### [WHAT THE EXERCISE ASKS]
An exact transcription of all the records, free of pictures, is the expected answer.

Data entries:
......

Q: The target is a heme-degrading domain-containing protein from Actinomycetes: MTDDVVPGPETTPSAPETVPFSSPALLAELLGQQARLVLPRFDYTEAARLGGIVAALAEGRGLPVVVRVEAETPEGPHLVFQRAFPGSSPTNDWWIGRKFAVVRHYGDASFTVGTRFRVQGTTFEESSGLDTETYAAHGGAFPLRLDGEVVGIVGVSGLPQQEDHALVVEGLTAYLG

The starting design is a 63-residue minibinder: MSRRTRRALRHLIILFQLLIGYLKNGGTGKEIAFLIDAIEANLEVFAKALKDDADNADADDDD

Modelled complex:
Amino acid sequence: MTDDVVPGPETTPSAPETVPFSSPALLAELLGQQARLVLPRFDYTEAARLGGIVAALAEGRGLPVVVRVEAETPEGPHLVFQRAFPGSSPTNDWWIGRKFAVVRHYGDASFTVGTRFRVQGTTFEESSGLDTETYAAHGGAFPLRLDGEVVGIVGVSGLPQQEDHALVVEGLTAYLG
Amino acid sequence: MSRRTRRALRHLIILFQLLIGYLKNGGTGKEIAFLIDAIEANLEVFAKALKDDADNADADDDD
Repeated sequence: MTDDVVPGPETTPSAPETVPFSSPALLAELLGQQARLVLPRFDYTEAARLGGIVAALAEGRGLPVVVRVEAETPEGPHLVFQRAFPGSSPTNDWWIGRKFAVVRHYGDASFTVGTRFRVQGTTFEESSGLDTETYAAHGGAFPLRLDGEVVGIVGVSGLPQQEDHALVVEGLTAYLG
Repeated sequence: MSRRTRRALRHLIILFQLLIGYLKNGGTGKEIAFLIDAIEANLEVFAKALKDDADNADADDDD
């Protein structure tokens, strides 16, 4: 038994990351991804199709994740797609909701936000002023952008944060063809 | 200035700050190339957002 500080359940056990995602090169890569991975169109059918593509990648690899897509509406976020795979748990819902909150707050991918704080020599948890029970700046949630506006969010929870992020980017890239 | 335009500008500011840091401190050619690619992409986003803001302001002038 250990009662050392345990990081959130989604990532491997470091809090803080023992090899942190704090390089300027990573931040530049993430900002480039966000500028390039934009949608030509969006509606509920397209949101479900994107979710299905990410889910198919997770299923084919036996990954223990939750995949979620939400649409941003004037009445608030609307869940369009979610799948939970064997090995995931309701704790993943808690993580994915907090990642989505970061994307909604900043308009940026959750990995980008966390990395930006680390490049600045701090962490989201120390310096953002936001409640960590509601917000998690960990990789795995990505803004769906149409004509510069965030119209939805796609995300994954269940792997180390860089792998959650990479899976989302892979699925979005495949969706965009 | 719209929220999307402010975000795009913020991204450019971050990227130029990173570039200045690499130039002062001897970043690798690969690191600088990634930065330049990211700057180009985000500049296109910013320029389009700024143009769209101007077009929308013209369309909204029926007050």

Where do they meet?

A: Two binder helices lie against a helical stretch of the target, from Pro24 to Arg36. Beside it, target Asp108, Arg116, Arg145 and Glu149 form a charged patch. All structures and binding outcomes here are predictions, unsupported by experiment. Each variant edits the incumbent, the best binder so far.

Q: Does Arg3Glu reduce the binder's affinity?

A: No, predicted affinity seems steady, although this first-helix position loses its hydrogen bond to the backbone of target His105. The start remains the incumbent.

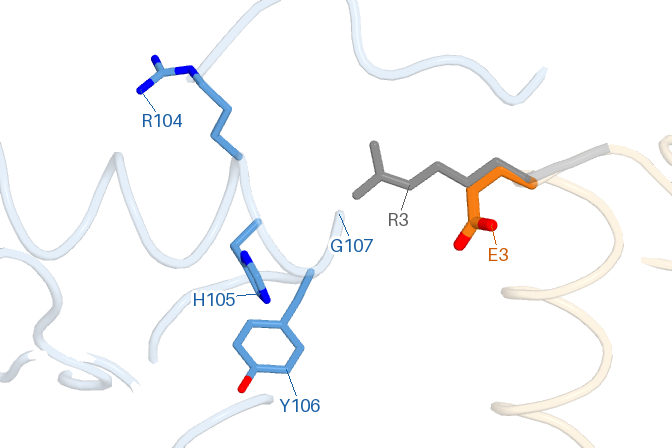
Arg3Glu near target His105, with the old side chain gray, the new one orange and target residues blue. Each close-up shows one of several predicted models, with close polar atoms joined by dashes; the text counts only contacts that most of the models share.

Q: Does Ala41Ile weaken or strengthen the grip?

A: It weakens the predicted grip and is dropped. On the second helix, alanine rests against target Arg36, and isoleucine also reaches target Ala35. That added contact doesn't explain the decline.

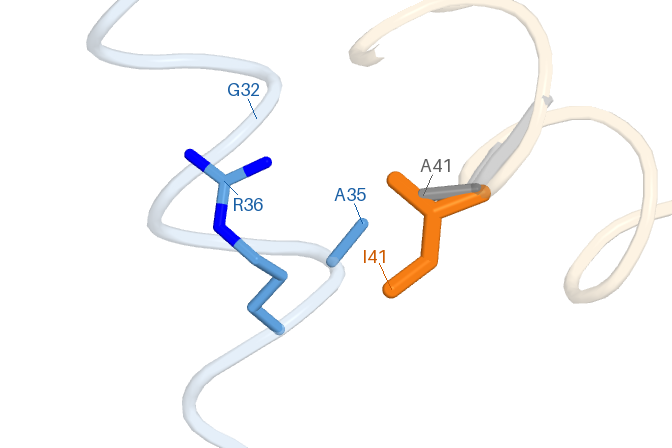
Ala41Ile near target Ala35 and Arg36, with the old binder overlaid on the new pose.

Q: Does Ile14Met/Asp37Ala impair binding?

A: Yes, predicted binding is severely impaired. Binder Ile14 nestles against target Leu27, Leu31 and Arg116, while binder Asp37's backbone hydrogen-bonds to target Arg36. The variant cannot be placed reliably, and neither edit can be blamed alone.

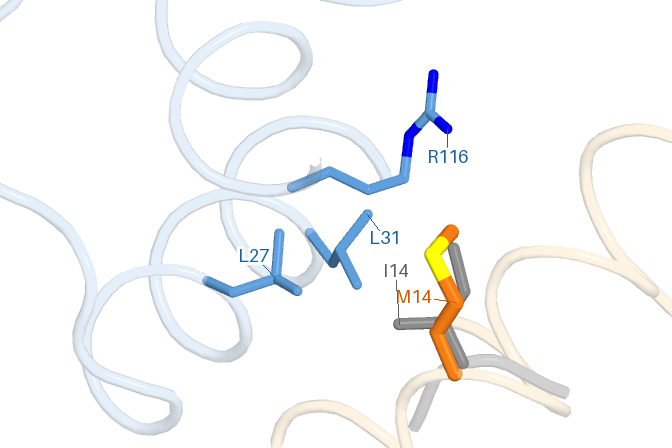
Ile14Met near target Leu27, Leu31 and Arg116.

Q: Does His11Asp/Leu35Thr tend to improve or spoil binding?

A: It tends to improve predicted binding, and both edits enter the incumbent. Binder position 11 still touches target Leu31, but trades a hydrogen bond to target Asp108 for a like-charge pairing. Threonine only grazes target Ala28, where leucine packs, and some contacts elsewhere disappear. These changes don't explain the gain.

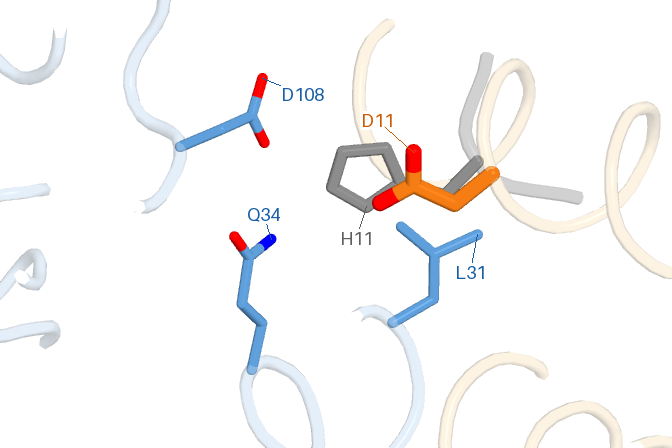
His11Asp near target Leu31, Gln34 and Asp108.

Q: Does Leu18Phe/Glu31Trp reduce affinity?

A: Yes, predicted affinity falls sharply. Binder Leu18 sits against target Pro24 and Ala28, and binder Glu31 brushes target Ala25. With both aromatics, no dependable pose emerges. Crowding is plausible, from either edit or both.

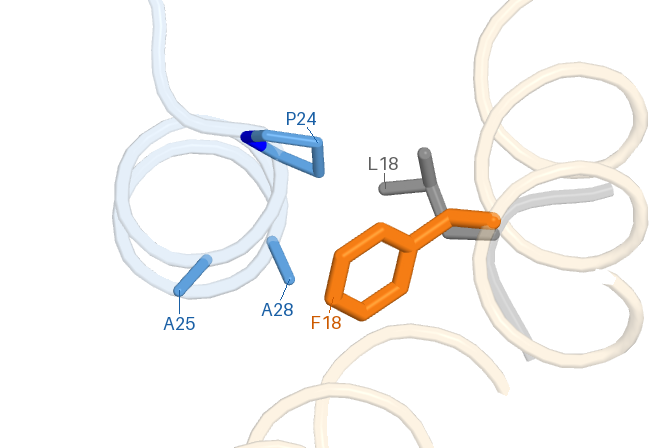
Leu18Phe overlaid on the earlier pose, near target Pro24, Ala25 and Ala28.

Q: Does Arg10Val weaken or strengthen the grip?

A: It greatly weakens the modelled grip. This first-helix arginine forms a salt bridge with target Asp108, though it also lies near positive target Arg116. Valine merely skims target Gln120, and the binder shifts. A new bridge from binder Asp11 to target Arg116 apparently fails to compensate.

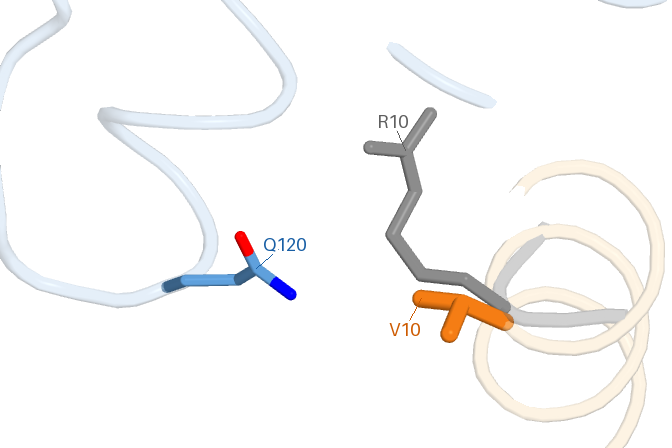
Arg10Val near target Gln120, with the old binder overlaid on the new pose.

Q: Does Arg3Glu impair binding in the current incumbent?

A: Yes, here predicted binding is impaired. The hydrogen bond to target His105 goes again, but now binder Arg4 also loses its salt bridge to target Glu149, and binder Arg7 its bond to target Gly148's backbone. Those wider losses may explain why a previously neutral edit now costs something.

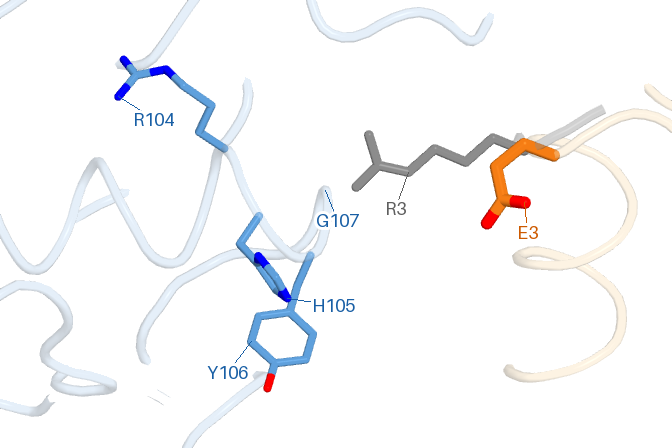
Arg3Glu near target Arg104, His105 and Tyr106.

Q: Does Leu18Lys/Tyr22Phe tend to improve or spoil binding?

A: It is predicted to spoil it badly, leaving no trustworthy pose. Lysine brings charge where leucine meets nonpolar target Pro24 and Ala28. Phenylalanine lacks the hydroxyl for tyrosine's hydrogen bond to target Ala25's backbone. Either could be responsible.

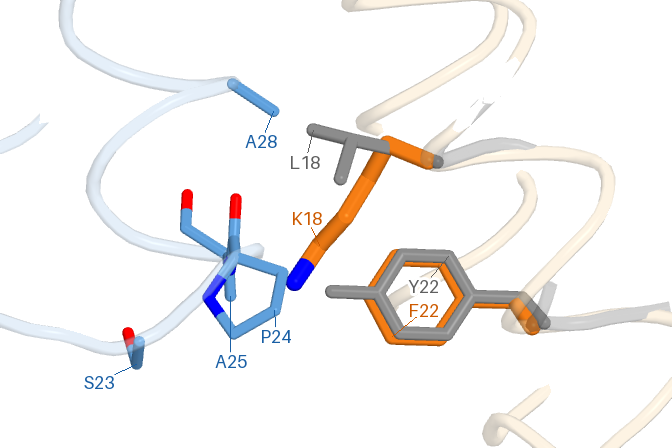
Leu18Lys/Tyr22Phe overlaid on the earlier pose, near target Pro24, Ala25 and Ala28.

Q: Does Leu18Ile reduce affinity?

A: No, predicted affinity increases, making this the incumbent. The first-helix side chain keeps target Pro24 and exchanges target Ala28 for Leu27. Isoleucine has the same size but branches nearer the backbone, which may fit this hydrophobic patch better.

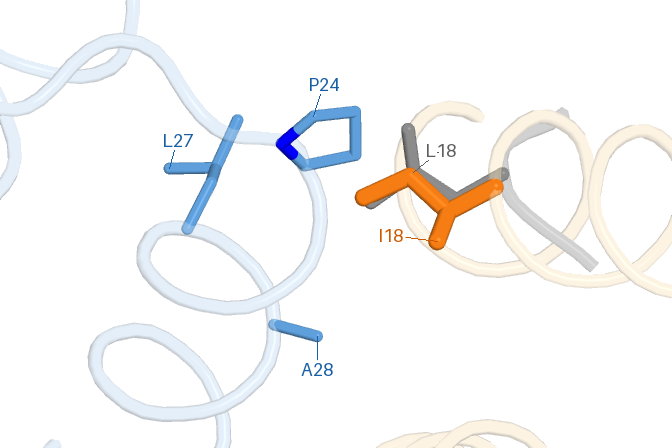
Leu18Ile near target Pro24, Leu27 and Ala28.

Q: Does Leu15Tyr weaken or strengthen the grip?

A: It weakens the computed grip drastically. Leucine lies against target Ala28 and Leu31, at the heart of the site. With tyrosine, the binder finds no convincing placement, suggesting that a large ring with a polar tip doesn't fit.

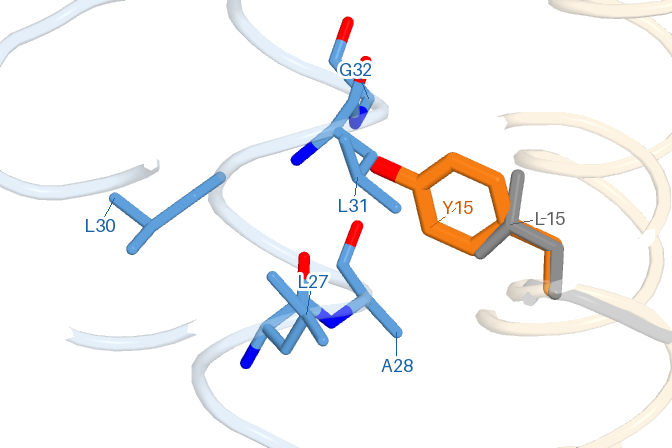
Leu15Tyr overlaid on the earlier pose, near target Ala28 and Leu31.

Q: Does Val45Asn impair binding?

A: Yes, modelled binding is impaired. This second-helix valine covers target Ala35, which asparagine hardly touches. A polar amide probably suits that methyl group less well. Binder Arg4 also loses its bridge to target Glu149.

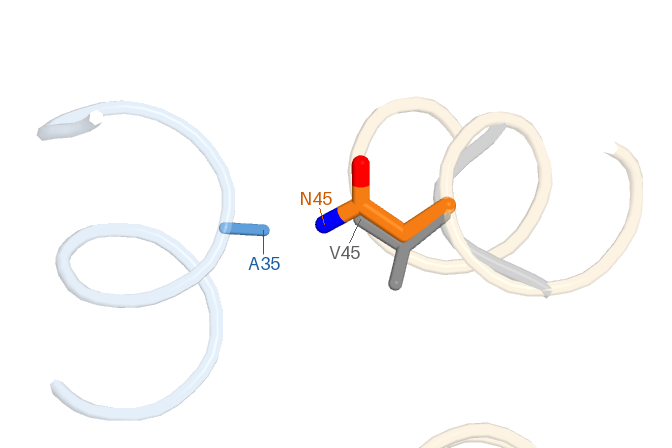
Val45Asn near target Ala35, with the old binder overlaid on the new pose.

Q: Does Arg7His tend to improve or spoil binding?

......

### [OUTPUT]
Q: The target is a heme-degrading domain-containing protein from Actinomycetes: MTDDVVPGPETTPSAPETVPFSSPALLAELLGQQARLVLPRFDYTEAARLGGIVAALAEGRGLPVVVRVEAETPEGPHLVFQRAFPGSSPTNDWWIGRKFAVVRHYGDASFTVGTRFRVQGTTFEESSGLDTETYAAHGGAFPLRLDGEVVGIVGVSGLPQQEDHALVVEGLTAYLG

The starting design is a 63-residue minibinder: MSRRTRRALRHLIILFQLLIGYLKNGGTGKEIAFLIDAIEANLEVFAKALKDDADNADADDDD

Modelled complex:
Amino acid sequence: MTDDVVPGPETTPSAPETVPFSSPALLAELLGQQARLVLPRFDYTEAARLGGIVAALAEGRGLPVVVRVEAETPEGPHLVFQRAFPGSSPTNDWWIGRKFAVVRHYGDASFTVGTRFRVQGTTFEESSGLDTETYAAHGGAFPLRLDGEVVGIVGVSGLPQQEDHALVVEGLTAYLG
Amino acid sequence: MSRRTRRALRHLIILFQLLIGYLKNGGTGKEIAFLIDAIEANLEVFAKALKDDADNADADDDD
Repeated sequence: MTDDVVPGPETTPSAPETVPFSSPALLAELLGQQARLVLPRFDYTEAARLGGIVAALAEGRGLPVVVRVEAETPEGPHLVFQRAFPGSSPTNDWWIGRKFAVVRHYGDASFTVGTRFRVQGTTFEESSGLDTETYAAHGGAFPLRLDGEVVGIVGVSGLPQQEDHALVVEGLTAYLG
Repeated sequence: MSRRTRRALRHLIILFQLLIGYLKNGGTGKEIAFLIDAIEANLEVFAKALKDDADNADADDDD
């Protein structure tokens, strides 16, 4: 038994990351991804199709994740797609909701936000002023952008944060063809 | 200035700050190339957002 500080359940056990995602090169890569991975169109059918593509990648690899897509509406976020795979748990819902909150707050991918704080020599948890029970700046949630506006969010929870992020980017890239 | 335009500008500011840091401190050619690619992409986003803001302001002038 250990009662050392345990990081959130989604990532491997470091809090803080023992090899942190704090390089300027990573931040530049993430900002480039966000500028390039934009949608030509969006509606509920397209949101479900994107979710299905990410889910198919997770299923084919036996990954223990939750995949979620939400649409941003004037009445608030609307869940369009979610799948939970064997090995995931309701704790993943808690993580994915907090990642989505970061994307909604900043308009940026959750990995980008966390990395930006680390490049600045701090962490989201120390310096953002936001409640960590509601917000998690960990990789795995990505803004769906149409004509510069965030119209939805796609995300994954269940792997180390860089792998959650990479899976989302892979699925979005495949969706965009 | 719209929220999307402010975000795009913020991204450019971050990227130029990173570039200045690499130039002062001897970043690798690969690191600088990634930065330049990211700057180009985000500049296109910013320029389009700024143009769209101007077009929308013209369309909204029926007050």

Where do they meet?

A: Two binder helices lie against a helical stretch of the target, from Pro24 to Arg36. Beside it, target Asp108, Arg116, Arg145 and Glu149 form a charged patch. All structures and binding outcomes here are predictions, unsupported by experiment. Each variant edits the incumbent, the best binder so far.

Q: Does Arg3Glu reduce the binder's affinity?

A: No, predicted affinity seems steady, although this first-helix position loses its hydrogen bond to the backbone of target His105. The start remains the incumbent.

Arg3Glu near target His105, with the old side chain gray, the new one orange and target residues blue. Each close-up shows one of several predicted models, with close polar atoms joined by dashes; the text counts only contacts that most of the models share.

Q: Does Ala41Ile weaken or strengthen the grip?

A: It weakens the predicted grip and is dropped. On the second helix, alanine rests against target Arg36, and isoleucine also reaches target Ala35. That added contact doesn't explain the decline.

Ala41Ile near target Ala35 and Arg36, with the old binder overlaid on the new pose.

Q: Does Ile14Met/Asp37Ala impair binding?

A: Yes, predicted binding is severely impaired. Binder Ile14 nestles against target Leu27, Leu31 and Arg116, while binder Asp37's backbone hydrogen-bonds to target Arg36. The variant cannot be placed reliably, and neither edit can be blamed alone.

Ile14Met near target Leu27, Leu31 and Arg116.

Q: Does His11Asp/Leu35Thr tend to improve or spoil binding?

A: It tends to improve predicted binding, and both edits enter the incumbent. Binder position 11 still touches target Leu31, but trades a hydrogen bond to target Asp108 for a like-charge pairing. Threonine only grazes target Ala28, where leucine packs, and some contacts elsewhere disappear. These changes don't explain the gain.

His11Asp near target Leu31, Gln34 and Asp108.

Q: Does Leu18Phe/Glu31Trp reduce affinity?

A: Yes, predicted affinity falls sharply. Binder Leu18 sits against target Pro24 and Ala28, and binder Glu31 brushes target Ala25. With both aromatics, no dependable pose emerges. Crowding is plausible, from either edit or both.

Leu18Phe overlaid on the earlier pose, near target Pro24, Ala25 and Ala28.

Q: Does Arg10Val weaken or strengthen the grip?

A: It greatly weakens the modelled grip. This first-helix arginine forms a salt bridge with target Asp108, though it also lies near positive target Arg116. Valine merely skims target Gln120, and the binder shifts. A new bridge from binder Asp11 to target Arg116 apparently fails to compensate.

Arg10Val near target Gln120, with the old binder overlaid on the new pose.

Q: Does Arg3Glu impair binding in the current incumbent?

A: Yes, here predicted binding is impaired. The hydrogen bond to target His105 goes again, but now binder Arg4 also loses its salt bridge to target Glu149, and binder Arg7 its bond to target Gly148's backbone. Those wider losses may explain why a previously neutral edit now costs something.

Arg3Glu near target Arg104, His105 and Tyr106.

Q: Does Leu18Lys/Tyr22Phe tend to improve or spoil binding?

A: It is predicted to spoil it badly, leaving no trustworthy pose. Lysine brings charge where leucine meets nonpolar target Pro24 and Ala28. Phenylalanine lacks the hydroxyl for tyrosine's hydrogen bond to target Ala25's backbone. Either could be responsible.

Leu18Lys/Tyr22Phe overlaid on the earlier pose, near target Pro24, Ala25 and Ala28.

Q: Does Leu18Ile reduce affinity?

A: No, predicted affinity increases, making this the incumbent. The first-helix side chain keeps target Pro24 and exchanges target Ala28 for Leu27. Isoleucine has the same size but branches nearer the backbone, which may fit this hydrophobic patch better.

Leu18Ile near target Pro24, Leu27 and Ala28.

Q: Does Leu15Tyr weaken or strengthen the grip?

A: It weakens the computed grip drastically. Leucine lies against target Ala28 and Leu31, at the heart of the site. With tyrosine, the binder finds no convincing placement, suggesting that a large ring with a polar tip doesn't fit.

Leu15Tyr overlaid on the earlier pose, near target Ala28 and Leu31.

Q: Does Val45Asn impair binding?

A: Yes, modelled binding is impaired. This second-helix valine covers target Ala35, which asparagine hardly touches. A polar amide probably suits that methyl group less well. Binder Arg4 also loses its bridge to target Glu149.

Val45Asn near target Ala35, with the old binder overlaid on the new pose.

Q: Does Arg7His tend to improve or spoil binding?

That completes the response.